Collaborative Research: Understanding the Collective Effects in Suspensions of Vesicles, Capsules, and Particles

合作研究：了解囊泡、胶囊和颗粒悬浮液的集体效应

• 批准号: 1066334
• 负责人: Susan Muller
• 金额: $ 22.5万
• 依托单位: University of California-Berkeley
• 依托单位国家: 美国
• 项目类别: Standard Grant
• 财政年份: 2011
• 资助国家: 美国
• 起止时间: 2011-05-01 至 2016-04-30
• 项目状态: 已结题
• 来源: https://www.nsf.gov/awardsearch/showAward?AWD_ID=1066334&HistoricalAwards=false
• 关键词: Collaborative; Research; Understanding; Collective; Effects

Award: 1066263PI: Shaqfeh/MullerThis project represents a comprehensive investigation of the individual dynamics and the collective interactions of vesicles, capsules, and capsule/particle mixtures. The collaborative research is a synergistic effort between high performance computer (HPC) simulations of multiphase flow phenomena as well as detailed experiments using microfluidics and microrheology. Novel aspects of the simulation algorithm include a smooth particle mesh Ewald boundary element code employing both spectral, Loop subdivision, and boundary element resolution of the deforming and interacting interfaces. Essentially, arbitrary shear, bending, and dilatational moduli in the interfacial modeling can be included thus allowing the full range of dynamics from capsules to vesicles including rigid particles and mixtures to be simulated in complex microfluidic geometries. Moreover, nonBrownian and Brownian suspensions can be simulated with high resolution of the interfaces. The experiments include direct visualization, via fluorescence microscopy, of the detailed time varying dynamics of vesicles, and, by creative interfacial chemistry, capsules with varying shear modulus in (a) the microfluidic four roll mill device (capable of reproducing any planar mixed flow in the vicinity of a stagnation point at which the vesicle/capsule may be trapped and observed for extended times) and (b) microchannel geometries designed for examination of collective suspension dynamics. Experiments will also focus on measurements, through fluorescence microscopy and particle tracking, of the shear-induced diffusion of particles and the rheological behavior as the confinement length scale is varied. Applications including understanding platelet hemostasis in the microcirculation as well as engineering vesicles for medical applications.

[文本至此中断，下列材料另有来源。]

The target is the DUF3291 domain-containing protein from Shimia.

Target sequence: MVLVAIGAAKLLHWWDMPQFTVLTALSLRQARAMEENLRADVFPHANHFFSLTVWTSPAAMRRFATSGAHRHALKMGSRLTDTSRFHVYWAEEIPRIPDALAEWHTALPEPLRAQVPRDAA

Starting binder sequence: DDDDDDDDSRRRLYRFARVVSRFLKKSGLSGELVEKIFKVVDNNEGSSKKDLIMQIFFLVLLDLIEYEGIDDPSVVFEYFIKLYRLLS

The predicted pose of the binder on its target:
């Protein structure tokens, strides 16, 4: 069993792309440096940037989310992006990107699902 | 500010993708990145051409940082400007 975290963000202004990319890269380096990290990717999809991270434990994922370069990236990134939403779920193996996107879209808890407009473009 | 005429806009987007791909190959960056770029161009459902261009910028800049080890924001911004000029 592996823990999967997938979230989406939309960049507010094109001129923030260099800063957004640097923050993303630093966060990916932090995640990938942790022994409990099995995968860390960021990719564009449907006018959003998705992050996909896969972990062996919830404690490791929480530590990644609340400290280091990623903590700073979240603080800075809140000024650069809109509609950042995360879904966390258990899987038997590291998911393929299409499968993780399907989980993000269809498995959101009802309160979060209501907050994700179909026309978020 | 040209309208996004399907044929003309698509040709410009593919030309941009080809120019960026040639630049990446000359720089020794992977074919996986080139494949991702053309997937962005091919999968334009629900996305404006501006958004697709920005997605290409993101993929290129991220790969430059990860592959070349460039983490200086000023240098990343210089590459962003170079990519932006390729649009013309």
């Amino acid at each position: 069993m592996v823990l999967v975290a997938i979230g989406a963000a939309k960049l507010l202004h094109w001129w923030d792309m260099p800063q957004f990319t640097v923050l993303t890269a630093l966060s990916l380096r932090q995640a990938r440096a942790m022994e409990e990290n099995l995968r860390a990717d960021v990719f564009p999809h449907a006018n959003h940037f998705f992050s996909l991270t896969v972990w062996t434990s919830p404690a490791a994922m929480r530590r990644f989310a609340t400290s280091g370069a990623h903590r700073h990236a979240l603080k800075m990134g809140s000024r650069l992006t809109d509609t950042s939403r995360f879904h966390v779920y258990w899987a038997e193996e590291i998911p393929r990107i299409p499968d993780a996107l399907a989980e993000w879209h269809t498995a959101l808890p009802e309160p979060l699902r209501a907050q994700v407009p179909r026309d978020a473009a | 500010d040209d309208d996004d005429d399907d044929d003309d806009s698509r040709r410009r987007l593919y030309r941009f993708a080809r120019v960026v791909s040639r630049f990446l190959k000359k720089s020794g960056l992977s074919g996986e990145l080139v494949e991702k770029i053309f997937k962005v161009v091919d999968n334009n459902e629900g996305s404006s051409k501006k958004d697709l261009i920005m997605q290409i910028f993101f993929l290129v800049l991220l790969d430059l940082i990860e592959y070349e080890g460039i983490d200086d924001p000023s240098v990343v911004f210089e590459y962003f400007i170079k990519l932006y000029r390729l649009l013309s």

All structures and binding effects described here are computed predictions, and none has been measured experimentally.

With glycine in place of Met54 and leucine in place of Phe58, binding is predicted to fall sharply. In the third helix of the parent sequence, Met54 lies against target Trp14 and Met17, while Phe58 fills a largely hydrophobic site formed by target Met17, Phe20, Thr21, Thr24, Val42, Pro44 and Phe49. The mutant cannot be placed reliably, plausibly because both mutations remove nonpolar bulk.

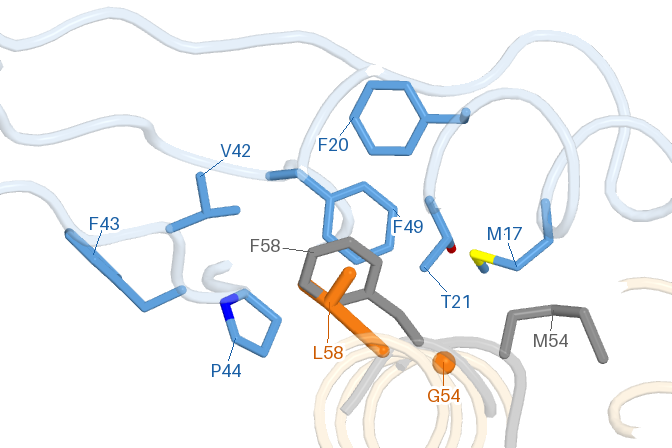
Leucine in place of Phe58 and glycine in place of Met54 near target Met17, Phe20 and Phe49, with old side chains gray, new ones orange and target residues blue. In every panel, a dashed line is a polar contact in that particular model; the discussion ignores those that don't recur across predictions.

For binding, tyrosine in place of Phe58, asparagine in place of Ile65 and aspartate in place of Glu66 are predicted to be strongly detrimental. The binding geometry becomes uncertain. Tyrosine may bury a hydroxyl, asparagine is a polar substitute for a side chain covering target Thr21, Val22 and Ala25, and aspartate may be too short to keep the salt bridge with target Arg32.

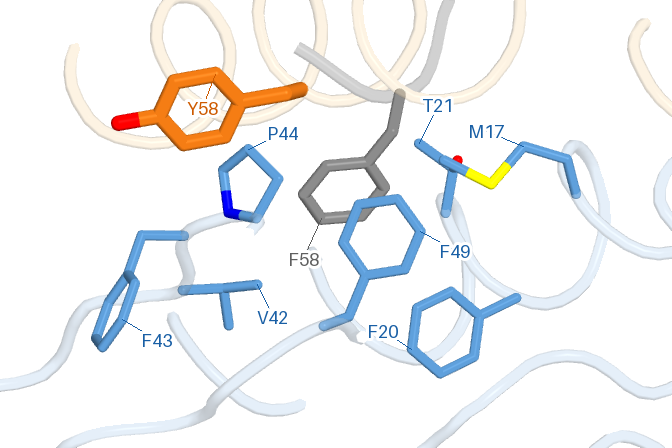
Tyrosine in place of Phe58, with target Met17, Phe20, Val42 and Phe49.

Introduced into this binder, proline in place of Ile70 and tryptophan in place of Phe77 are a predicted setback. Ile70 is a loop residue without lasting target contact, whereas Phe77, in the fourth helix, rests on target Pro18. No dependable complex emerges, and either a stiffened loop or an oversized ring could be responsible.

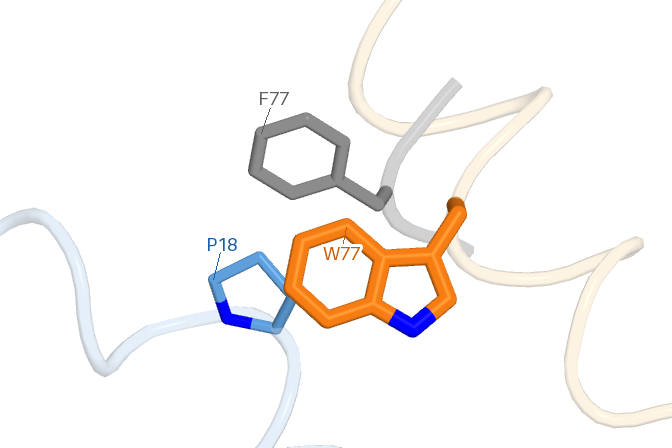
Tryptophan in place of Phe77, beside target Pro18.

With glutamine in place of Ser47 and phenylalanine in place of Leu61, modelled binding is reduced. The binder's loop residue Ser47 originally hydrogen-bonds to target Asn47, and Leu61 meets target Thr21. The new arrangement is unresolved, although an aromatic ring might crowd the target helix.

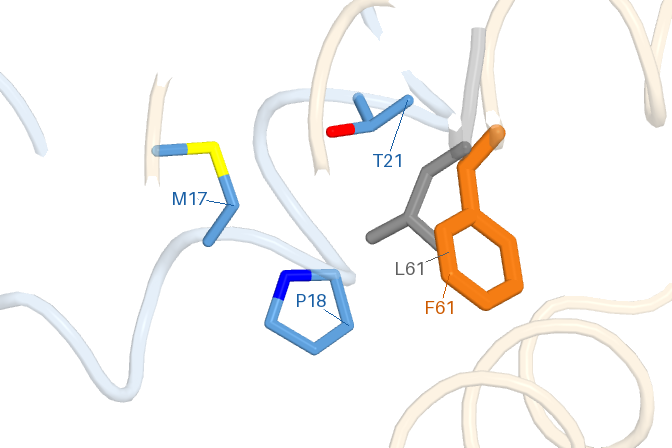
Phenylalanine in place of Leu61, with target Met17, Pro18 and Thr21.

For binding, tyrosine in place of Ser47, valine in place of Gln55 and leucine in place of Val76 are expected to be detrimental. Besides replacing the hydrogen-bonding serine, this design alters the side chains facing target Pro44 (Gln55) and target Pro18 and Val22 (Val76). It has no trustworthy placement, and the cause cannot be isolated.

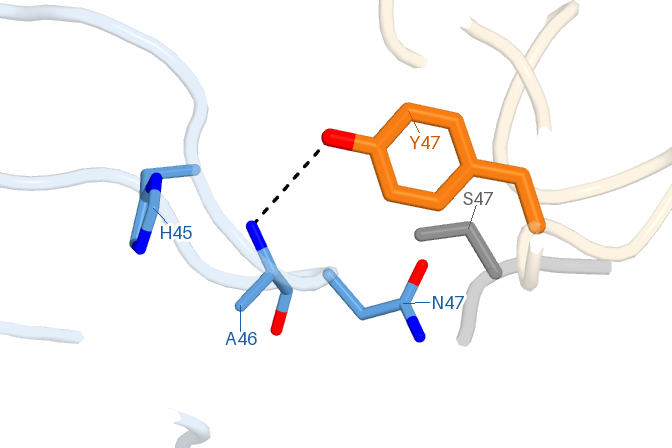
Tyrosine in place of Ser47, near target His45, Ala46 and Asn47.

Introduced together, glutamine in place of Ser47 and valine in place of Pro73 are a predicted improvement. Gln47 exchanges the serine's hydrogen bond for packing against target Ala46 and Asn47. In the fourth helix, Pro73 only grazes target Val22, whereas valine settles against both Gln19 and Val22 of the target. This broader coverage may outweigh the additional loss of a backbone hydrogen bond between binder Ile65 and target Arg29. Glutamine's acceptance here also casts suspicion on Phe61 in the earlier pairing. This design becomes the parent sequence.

奖项：1066263 PI：Shaqfeh/MullerThis项目代表了对囊泡，胶囊和胶囊/颗粒混合物的个体动力学和集体相互作用的全面调查。这项合作研究是多相流现象的高性能计算机（HPC）模拟以及使用微流体和微流变学的详细实验之间的协同努力。新的方面的模拟算法包括一个光滑的粒子网格埃瓦尔德边界元代码采用频谱，循环细分，和边界元分辨率的变形和相互作用的接口。基本上，可以包括界面建模中的任意剪切、弯曲和伸缩模量，从而允许在复杂的微流体几何形状中模拟从胶囊到囊泡（包括刚性颗粒和混合物）的全范围动力学。此外，非布朗和布朗悬浮液可以模拟与高分辨率的界面。实验包括直接可视化，通过荧光显微镜，详细的囊泡随时间变化的动力学，并通过创造性的界面化学，在（a）微流体四辊磨机装置中具有变化剪切模量的胶囊（能够在滞流点附近再现任何平面混合流，在滞流点处囊泡/胶囊可以被捕获并观察延长的时间）和（B）微通道几何形状设计用于检查集体悬浮动力学。实验还将集中在测量，通过荧光显微镜和颗粒跟踪，剪切引起的颗粒扩散和流变行为的限制长度尺度是不同的。应用包括理解微循环中的血小板止血以及医学应用中的工程囊泡。